Вечером 15 февраля черный занавес, навешенный на решетчатую стену камеры со стороны коридора, всколыхнулся, прозвучал голос охранника:
– Кто на «шэ»?
Так, по первой букве, тюремная охрана вызывает арестанта. Произносить полную фамилию нельзя – вдруг человек содержится не в этой камере, а ведь узникам запрещено знать о запертых в других помещениях.

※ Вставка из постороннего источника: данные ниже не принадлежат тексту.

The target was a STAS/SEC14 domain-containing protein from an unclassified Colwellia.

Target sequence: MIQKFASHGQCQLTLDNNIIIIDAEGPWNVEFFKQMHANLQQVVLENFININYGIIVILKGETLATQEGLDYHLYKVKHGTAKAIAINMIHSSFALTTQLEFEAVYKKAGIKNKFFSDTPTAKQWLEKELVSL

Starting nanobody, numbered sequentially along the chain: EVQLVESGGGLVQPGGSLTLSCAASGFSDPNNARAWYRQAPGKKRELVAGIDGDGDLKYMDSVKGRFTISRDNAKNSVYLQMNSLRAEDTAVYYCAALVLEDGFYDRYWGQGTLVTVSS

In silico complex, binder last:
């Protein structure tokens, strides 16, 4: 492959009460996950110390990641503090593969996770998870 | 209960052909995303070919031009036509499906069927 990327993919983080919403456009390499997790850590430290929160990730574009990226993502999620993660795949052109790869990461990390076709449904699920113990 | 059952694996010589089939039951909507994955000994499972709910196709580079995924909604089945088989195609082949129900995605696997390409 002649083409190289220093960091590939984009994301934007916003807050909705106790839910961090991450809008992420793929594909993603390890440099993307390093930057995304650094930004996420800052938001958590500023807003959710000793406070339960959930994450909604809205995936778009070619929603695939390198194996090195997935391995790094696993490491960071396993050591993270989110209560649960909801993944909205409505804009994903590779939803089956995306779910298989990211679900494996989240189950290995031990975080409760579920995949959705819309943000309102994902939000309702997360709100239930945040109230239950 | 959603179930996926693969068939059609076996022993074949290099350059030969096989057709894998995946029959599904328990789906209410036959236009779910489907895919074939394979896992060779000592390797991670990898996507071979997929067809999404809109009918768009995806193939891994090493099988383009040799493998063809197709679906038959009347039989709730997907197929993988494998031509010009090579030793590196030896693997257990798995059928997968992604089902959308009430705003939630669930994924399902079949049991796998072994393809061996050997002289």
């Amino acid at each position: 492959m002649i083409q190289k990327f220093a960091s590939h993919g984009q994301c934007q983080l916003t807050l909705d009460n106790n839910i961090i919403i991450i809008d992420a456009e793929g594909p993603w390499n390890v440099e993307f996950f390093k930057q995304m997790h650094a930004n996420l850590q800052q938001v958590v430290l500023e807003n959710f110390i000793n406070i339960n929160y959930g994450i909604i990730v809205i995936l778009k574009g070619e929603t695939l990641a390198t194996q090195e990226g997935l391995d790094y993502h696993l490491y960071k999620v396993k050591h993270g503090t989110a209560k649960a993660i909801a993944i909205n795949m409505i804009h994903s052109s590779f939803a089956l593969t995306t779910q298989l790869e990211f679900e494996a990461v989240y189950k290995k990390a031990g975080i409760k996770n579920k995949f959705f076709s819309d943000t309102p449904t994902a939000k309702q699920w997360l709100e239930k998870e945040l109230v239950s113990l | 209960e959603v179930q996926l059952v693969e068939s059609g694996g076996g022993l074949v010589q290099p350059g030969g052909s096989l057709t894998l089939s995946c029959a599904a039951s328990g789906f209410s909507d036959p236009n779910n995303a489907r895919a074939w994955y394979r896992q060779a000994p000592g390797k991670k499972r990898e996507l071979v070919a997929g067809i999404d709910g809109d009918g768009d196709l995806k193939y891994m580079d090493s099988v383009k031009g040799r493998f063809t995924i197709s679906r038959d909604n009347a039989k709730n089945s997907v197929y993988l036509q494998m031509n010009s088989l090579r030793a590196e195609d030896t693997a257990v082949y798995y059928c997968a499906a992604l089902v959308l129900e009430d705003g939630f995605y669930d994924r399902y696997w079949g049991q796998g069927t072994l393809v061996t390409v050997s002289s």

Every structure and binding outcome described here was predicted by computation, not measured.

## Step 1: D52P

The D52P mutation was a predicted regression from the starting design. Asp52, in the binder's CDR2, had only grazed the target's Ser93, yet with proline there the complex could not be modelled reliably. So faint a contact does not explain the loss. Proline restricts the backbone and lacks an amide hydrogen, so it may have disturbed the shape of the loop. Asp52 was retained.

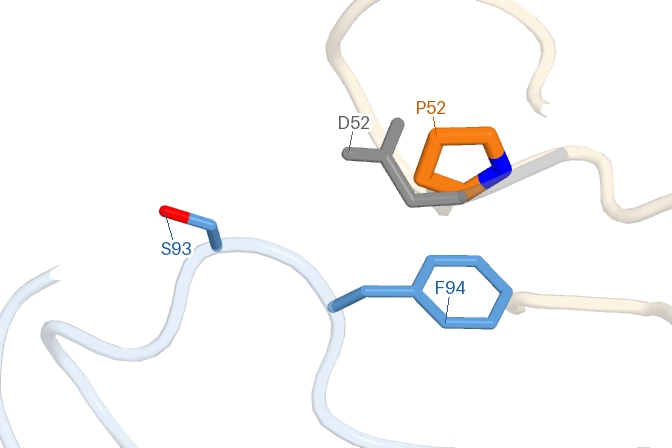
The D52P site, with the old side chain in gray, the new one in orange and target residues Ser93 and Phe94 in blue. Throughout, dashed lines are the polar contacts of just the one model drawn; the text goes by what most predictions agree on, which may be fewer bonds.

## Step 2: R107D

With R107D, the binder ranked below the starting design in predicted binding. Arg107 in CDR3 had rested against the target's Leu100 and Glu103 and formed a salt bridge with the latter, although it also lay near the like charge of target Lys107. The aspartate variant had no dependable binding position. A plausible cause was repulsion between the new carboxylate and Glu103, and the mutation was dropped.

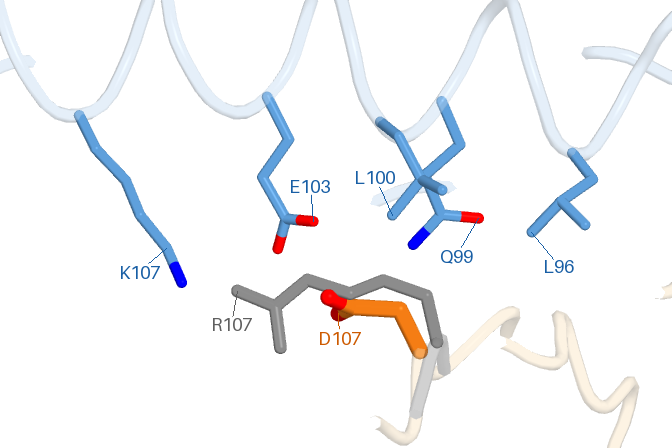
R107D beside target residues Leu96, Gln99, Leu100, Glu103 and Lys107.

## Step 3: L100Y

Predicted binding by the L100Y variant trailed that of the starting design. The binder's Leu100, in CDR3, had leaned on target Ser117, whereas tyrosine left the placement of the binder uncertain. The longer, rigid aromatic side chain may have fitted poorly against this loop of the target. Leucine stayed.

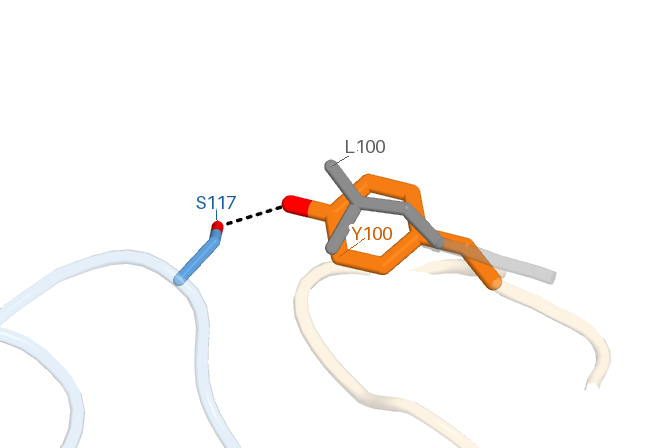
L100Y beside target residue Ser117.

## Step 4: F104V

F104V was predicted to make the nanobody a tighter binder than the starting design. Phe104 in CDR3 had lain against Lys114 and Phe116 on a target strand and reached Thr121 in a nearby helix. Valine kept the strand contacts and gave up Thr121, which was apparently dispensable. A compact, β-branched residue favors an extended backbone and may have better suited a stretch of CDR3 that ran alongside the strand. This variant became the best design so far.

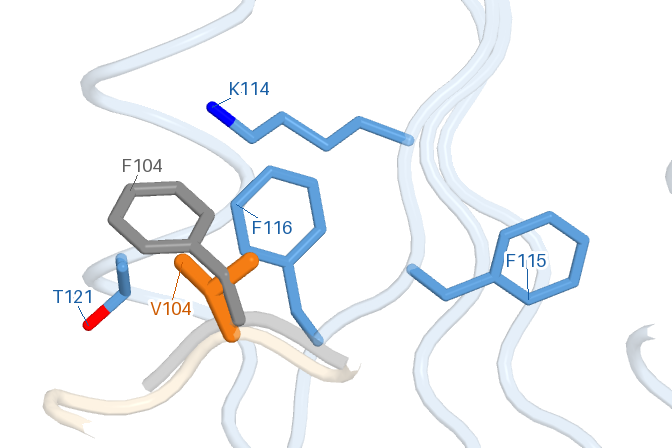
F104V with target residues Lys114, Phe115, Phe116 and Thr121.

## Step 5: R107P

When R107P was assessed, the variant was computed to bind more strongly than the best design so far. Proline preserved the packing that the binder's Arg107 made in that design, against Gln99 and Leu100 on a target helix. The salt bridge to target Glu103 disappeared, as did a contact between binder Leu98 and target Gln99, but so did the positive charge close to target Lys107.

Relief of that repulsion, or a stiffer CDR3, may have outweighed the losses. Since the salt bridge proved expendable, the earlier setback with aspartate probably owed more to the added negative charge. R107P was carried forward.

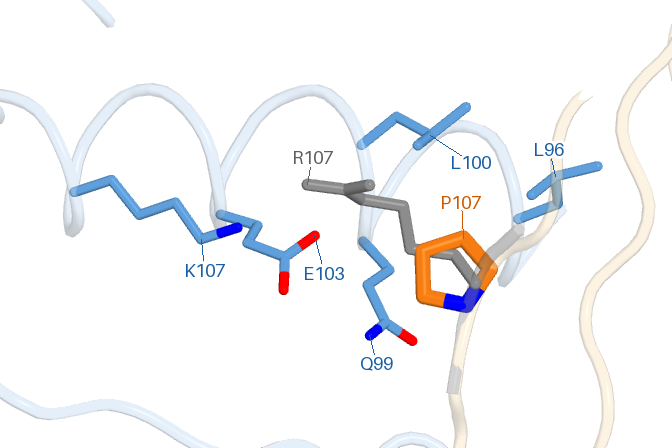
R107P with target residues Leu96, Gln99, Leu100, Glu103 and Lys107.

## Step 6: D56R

– Кто на «шэ»? – нетерпеливо повторил голос, не получив ответа в первую секунду.
– Шиндер.
– Нет.
– Шелебяка.
– Нет.
Третьим назвался я.
– К следователю!
Застучал замок. Меня повели полутемными внутренними коридорами. Яркая, как лезвие ножа, стремительная, как его удар, вдруг пронеслась мысль: сегодня, после многолетнего перерыва, в оперном театре дают «Аиду». Вот сейчас польются в замерший зал бессмертные звуки увертюры… Мы, четверо друзей, договорились неделю тому назад: отложить все и быть сегодня на Театральной площади. И вот!.. Глухой каземат, меня конвоируют… Куда я иду, зачем? Кто этот следователь, к которому я не имею никакого отношения? Может быть, он скажет, в чем дело?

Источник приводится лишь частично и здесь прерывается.